21. As the mandate of the Hon’ble High Courts is clear on this aspect that guidelines/dictum laid by the Hon’ble Apex Court in the case of GKN Driveshafts (Ind) Ltd (supra), is mandatory in nature and non-compliance/violation of the same would result into quashing the reopening proceedings, notice u/s 148 of the Act and consequential assessment order passed, in pursuance thereto.
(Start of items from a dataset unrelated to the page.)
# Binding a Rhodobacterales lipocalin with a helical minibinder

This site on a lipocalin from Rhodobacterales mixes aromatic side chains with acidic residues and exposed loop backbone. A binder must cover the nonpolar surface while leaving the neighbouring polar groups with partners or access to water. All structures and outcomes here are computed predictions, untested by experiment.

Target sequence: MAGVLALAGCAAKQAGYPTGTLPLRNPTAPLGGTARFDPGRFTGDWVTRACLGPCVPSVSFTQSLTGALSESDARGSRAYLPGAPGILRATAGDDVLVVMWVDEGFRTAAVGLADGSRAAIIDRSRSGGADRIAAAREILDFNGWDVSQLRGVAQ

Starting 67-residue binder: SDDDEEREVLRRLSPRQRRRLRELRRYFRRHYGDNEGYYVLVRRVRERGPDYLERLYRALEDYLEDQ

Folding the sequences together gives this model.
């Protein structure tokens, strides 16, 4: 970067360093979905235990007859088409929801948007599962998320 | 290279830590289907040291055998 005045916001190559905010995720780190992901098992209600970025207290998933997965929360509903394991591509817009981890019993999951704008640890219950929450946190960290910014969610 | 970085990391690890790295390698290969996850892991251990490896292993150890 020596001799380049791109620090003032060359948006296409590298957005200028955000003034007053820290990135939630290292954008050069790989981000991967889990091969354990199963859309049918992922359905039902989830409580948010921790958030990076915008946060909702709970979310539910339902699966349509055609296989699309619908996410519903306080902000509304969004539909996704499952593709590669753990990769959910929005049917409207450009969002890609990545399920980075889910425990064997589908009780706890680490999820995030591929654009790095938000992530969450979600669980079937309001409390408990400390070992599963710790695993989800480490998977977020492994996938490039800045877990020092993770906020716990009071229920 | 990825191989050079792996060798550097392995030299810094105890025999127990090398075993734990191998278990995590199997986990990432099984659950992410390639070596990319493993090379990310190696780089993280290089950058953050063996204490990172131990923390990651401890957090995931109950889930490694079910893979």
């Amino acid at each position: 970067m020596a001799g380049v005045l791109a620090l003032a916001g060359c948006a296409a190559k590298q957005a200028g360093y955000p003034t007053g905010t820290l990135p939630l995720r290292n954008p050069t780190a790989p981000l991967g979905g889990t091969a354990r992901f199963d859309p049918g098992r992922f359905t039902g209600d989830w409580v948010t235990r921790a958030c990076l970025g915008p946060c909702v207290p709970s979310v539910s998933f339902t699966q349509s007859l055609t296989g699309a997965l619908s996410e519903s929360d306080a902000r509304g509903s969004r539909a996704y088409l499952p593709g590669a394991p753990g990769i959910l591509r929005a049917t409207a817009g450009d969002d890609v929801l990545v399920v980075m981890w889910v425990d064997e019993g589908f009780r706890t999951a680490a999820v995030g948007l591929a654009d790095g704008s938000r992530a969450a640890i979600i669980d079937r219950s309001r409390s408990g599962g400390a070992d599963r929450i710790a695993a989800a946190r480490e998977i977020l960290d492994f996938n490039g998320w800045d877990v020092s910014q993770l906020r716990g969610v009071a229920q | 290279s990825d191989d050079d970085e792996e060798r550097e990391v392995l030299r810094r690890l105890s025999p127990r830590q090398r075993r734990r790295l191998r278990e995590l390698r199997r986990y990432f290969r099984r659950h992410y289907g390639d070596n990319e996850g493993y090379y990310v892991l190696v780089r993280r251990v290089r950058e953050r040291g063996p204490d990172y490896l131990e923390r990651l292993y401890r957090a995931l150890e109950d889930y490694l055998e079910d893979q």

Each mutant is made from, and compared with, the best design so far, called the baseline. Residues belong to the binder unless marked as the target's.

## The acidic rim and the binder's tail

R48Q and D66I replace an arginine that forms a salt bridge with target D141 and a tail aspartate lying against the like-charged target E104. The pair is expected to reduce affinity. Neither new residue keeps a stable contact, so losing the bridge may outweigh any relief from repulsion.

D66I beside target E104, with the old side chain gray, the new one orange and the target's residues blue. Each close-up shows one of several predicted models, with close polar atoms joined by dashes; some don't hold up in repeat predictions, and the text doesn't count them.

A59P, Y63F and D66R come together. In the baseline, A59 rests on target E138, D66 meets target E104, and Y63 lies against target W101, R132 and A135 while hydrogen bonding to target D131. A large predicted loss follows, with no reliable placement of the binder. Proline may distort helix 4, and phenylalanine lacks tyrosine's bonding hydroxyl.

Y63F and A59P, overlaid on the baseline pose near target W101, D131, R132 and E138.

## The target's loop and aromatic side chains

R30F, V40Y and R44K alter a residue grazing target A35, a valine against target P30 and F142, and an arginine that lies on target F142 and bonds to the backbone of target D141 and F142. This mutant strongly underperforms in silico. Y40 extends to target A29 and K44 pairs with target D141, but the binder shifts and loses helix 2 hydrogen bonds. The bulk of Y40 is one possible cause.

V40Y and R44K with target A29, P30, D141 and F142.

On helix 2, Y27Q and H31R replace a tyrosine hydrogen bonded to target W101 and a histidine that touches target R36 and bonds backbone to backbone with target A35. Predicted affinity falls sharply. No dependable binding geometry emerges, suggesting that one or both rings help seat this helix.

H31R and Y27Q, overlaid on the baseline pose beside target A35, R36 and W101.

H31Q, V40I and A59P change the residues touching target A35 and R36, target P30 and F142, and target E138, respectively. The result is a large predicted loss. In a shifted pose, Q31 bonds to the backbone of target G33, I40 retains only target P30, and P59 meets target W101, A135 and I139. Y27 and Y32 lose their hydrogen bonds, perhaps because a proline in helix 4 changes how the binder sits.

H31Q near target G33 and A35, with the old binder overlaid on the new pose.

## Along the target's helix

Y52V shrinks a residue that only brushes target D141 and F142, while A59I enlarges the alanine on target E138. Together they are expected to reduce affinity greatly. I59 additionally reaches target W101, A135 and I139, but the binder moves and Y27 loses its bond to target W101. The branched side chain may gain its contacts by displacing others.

22. Now coming to the instant case, admittedly, despite asking reasons recorded for reopening u/s 147 of the Act, specifically, vide letters dated 04.04.2016 and 21.05.2016, the AO did not provide the reasons recorded but proceeded to issue statutory notice on dated 01.07.2016 u/s 142(1) of the Act to the Assessee, who in response filed its reply on dated 14.07.2016. Thereafter only, the AO provided/intimated the reasons recorded, vide letter dated 15.07.2016 and without waiting for the Assessee to file objections against the reopening and/or without affording reasonable time to the Assessee for filing of objections, on the very same day, also issued two notices u/s 142(1) and 143(2) of the Act, simultaneously. Somehow, the Assessee filed its objections on dated 06.09.2015, which were disposed of by the AO on dated 09.09.2016.

23. Therefore, from the aforesaid facts, it has become clear that before providing the reasons for reopening of the proceeding, the AO initiated/proceeded with the assessment proceedings by issuing notice dated 01.07.2016 u/s 142(1) of the Act and thereafter on the very same day i.e. 15.07.2016 not only provided the reasons recorded for reopening but also issued statutory notices u/s 142(1) and 143(2) of the Act simultaneously, which goes to show non-compliance to the dictum laid down by the Hon’ble Apex Court in the case of GKN Driveshafts (Ind) Ltd (supra)and thus such violation would entail quashing of the notice dated 26.03.2016 u/s 148 of the Act along with assessment order passed in pursuance to such notice u/s 148 of the Act being voi d-ab-initio. Hence the same are quashed.

24. In the result, the appeal filed by the Assessee stands allowed.